Острая сердечная недостаточность часто приводит к следующим проблемам:

  • Застойные явления в организме, локализующиеся в легких, органах брюшной полости, печени, почках, венозных артериях и в самом легком.
  • Отёки нижних конечностей, со временем переходящие в отеки плевры, брюшной и перикардиальной полости.
  • Расстройство газового обмена, приводящее к кислородному голоданию, ацидозу, акроцианозу.

При лечении сердечной недостаточности упор делается на устранение причины, вызвавшей острую форму болезни. Рекомендовано как медикаментозное, так и оперативное вмешательство. Пациенту ограничивается двигательная и физическая активность, резко уменьшается количество воды и соли в рационе. Прогноз лечения благоприятный. В состоянии ремиссии, пациент может прожить более пяти лет, при соблюдении рекомендаций специалиста и мер профилактики.

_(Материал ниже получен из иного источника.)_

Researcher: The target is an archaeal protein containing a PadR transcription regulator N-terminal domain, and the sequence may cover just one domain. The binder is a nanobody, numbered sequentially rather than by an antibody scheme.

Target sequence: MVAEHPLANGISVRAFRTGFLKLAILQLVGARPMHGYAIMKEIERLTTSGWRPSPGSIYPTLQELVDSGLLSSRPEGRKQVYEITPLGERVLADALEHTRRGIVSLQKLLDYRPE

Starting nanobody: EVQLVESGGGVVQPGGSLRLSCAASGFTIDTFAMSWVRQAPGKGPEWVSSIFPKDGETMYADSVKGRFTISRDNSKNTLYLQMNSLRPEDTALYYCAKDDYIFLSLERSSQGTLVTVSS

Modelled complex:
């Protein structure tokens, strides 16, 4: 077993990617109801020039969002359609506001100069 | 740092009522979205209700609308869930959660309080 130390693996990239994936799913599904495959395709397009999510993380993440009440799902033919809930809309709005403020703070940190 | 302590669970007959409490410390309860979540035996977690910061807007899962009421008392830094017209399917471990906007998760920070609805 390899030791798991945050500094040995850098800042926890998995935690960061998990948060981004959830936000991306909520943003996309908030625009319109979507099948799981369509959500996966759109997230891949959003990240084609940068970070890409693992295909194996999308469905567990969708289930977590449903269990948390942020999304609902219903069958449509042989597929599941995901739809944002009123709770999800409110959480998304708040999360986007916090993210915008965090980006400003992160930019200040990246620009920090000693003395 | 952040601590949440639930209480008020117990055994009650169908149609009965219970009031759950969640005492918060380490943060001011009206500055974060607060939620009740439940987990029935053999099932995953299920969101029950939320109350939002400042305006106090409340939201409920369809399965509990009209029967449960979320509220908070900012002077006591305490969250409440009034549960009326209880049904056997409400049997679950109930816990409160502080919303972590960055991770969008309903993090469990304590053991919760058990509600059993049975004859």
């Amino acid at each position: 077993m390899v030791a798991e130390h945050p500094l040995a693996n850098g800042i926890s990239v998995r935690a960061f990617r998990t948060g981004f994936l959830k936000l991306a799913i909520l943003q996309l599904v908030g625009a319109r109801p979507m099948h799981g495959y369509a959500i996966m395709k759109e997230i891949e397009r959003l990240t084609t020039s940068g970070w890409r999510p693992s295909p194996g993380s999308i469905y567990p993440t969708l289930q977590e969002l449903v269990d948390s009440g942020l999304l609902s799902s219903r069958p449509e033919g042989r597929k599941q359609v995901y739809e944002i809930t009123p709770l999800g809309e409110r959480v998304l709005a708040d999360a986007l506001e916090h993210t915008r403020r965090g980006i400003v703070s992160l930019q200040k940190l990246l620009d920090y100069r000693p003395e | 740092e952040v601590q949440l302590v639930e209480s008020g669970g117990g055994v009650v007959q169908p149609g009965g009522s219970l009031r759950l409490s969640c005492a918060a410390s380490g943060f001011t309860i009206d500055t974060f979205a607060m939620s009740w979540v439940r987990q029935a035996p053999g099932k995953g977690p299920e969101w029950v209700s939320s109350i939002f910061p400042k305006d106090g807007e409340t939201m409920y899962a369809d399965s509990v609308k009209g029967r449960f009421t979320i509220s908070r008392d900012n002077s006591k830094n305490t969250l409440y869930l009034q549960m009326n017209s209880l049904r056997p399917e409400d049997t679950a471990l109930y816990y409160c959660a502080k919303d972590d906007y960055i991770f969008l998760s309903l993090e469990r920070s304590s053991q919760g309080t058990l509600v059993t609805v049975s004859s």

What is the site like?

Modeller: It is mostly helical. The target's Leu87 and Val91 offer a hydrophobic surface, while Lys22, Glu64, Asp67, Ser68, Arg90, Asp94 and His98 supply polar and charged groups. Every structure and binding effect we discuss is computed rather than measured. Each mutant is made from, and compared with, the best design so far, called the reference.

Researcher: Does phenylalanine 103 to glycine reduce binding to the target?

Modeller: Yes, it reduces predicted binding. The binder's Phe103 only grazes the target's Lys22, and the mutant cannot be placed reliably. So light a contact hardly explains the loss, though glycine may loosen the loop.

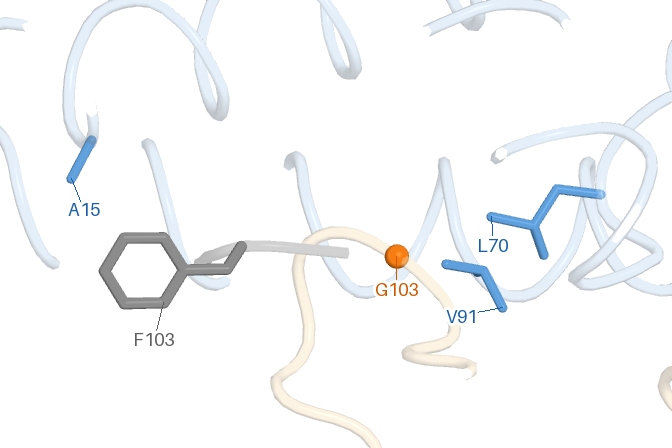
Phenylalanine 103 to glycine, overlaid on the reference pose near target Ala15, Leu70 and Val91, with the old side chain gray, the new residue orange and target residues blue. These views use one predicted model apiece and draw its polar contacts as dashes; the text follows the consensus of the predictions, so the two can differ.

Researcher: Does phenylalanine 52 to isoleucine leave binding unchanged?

Постинфарктная реабилитация

Когда острый период минует, пациент остается под наблюдением специалистов на протяжении года. Некоторые постинфарктные осложнения дают о себе знать по истечении 6–10 месяцев после прохождения критической стадии. Меры постинфарктной реабилитации включают в себя: медикаментозную терапию, диету, соблюдения режима труда и отдыха, санаторное лечение. После выписки из стационара, пациенту рекомендуется прием некоторых лекарственных средств:

  • ACE-ингибриторов как средств, обладающих высокой интенсивностью при застойной сердечной недостаточности;
  • блокаторов кальциевых канальцев как эффективных средств при стенокардии и инфаркте без q зубца;
  • бета-блокаторов.

Назначаются также препараты для лечения сопутствующих заболеваний, увеличивающих факторы риска при сердечных болезнях. Если полное излечение таковых невозможно, следует добиваться состояния полной или частичной ремиссии.

Основной мерой профилактики является диета. Пациенту, который перенес острый инфаркт миокарда, необходимо снизить свой вес до нормального коридора, снизить потребление холестерина и тугоплавких жиров. Основа рациона состоит из овощей, фруктов, каш, нежирного мяса, молочных и кисломолочных продуктов. Ограничивается кофеин, соль, сахар, из рациона полностью исключается алкоголь. Из-за ограничений физических нагрузок, пациенту следует снижать общую калорийность рациона и объем потребляемых порций.

Физические нагрузки также необходимы. Рекомендуются пешие прогулки под присмотром врача. Постепенно следует достигнуть ежедневного прохождения маршрута около 5 км спокойным шагом. Идеальный вариант – помещение больного в постинфарктном состоянии в санаторий. Там он под контролем врача может пройти полную реабилитацию и забыть о серьезном недуге на ближайшие несколько лет.

При выполнении всех рекомендаций, прогноз после инфаркта миокарда благоприятный, выживаемость довольно высокая, но постоянный контроль необходим, так как многие опасные осложнения могут проявиться значительно позже и повлечь за собой мгновенный летальный исход.